US 12,333,811 B2
Permutation invariant convolution (PIC) for recognizing long-range activities, generating global representation of input streams and classifying activity based on global representation
Noureldien Mahmoud Elsayed Hussein, Amsterdam (NL); Efstratios Gavves, Amsterdam (NL); and Arnold Wilhelmus Maria Smeulders, Amsterdam (NL)
Assigned to QUALCOMM Incorporated, San Diego, CA (US)
Appl. No. 17/769,246
Filed by QUALCOMM Technologies, Inc., San Diego, CA (US)

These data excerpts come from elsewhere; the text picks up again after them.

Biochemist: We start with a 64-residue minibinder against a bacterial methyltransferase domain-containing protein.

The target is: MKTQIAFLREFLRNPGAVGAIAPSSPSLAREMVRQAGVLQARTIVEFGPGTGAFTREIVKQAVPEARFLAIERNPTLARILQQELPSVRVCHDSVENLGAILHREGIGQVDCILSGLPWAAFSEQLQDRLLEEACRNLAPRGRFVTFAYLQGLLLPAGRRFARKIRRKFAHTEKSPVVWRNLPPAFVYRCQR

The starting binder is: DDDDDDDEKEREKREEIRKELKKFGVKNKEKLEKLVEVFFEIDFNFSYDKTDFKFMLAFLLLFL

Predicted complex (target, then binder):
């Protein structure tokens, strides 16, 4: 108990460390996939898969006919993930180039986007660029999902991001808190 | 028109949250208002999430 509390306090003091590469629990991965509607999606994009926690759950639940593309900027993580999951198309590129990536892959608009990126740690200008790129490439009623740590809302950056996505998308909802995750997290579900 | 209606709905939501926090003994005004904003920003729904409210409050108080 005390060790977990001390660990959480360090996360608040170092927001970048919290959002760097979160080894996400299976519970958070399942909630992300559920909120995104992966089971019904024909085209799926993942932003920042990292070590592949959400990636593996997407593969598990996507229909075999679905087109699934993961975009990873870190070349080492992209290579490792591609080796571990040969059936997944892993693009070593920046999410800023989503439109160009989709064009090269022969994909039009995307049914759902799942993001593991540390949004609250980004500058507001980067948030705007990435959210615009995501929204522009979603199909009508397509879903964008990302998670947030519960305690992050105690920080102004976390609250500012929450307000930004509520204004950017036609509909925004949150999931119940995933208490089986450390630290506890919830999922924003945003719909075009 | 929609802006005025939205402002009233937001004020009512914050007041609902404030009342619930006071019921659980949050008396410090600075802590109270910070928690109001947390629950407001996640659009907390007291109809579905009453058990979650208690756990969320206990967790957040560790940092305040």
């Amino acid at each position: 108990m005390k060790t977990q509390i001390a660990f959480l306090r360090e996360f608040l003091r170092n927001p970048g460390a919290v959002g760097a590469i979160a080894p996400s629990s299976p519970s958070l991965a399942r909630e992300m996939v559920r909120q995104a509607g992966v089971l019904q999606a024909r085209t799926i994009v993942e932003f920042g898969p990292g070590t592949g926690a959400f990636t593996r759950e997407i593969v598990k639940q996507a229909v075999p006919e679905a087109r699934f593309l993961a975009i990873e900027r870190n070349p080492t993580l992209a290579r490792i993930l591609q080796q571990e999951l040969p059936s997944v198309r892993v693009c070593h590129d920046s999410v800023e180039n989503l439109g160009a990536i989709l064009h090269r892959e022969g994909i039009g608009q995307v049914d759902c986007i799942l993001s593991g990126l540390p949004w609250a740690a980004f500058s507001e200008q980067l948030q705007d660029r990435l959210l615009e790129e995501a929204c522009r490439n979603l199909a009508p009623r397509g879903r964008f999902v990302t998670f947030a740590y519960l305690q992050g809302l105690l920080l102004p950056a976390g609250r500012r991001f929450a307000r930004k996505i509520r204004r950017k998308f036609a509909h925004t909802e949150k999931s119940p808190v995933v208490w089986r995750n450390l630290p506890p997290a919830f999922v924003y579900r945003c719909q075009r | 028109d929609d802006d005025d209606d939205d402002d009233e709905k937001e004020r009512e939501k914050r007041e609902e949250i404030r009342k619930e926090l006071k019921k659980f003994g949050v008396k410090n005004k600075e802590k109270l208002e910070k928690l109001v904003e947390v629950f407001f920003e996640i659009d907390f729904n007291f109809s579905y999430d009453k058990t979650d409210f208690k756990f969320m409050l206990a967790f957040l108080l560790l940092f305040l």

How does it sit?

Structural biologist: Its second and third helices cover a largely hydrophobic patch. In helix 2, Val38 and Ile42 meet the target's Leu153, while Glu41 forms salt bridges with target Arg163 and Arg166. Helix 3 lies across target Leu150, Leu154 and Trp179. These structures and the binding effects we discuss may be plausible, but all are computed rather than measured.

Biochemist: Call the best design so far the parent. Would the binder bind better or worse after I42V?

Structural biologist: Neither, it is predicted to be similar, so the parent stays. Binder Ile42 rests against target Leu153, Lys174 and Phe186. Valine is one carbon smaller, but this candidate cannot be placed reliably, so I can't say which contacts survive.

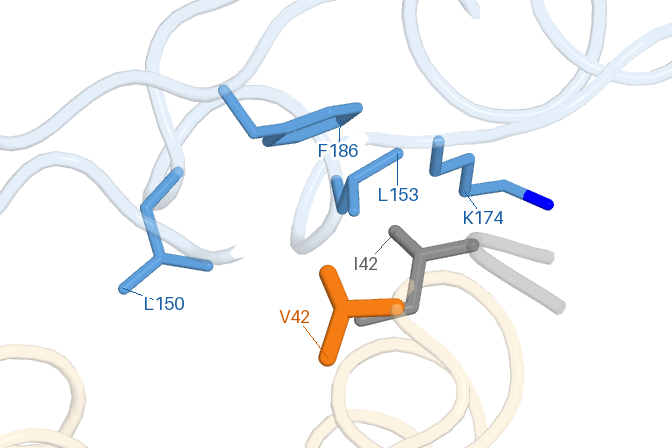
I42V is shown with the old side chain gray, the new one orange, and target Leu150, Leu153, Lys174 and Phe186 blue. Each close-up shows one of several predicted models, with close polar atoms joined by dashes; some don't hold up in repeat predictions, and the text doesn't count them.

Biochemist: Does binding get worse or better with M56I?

PCT Filed Nov. 13, 2020, PCT No. PCT/US2020/060595
§ 371(c)(1), (2) Date Apr. 14, 2022,
PCT Pub. No. WO2021/097359, PCT Pub. Date May 20, 2021.
Claims priority of application No. 20190100517 (GR), filed on Nov. 15, 2019.
Prior Publication US 2024/0135708 A1, Apr. 25, 2024
Int. Cl. G06V 20/40 (2022.01); G06V 10/82 (2022.01); G06V 20/58 (2022.01); G06V 30/19 (2022.01)
CPC G06V 20/46 (2022.01) [G06V 10/82 (2022.01); G06V 20/41 (2022.01); G06V 20/49 (2022.01); G06V 20/582 (2022.01); G06V 20/44 (2022.01); G06V 30/19173 (2022.01)] 30 Claims
OG exemplary drawing
 
1. A method, comprising:
segmenting an input stream to generate a plurality of frame sets, each frame set including a plurality of frames;
identifying, by a permutation invariant convolutional layer of a neural network, for each frame set from the plurality of frame sets, a frame with a highest likelihood of including one or more actions of a set of predefined actions;
generating a global representation of the input stream from pooled representations of the identified frames; and
classifying a long-range activity based on the global representation.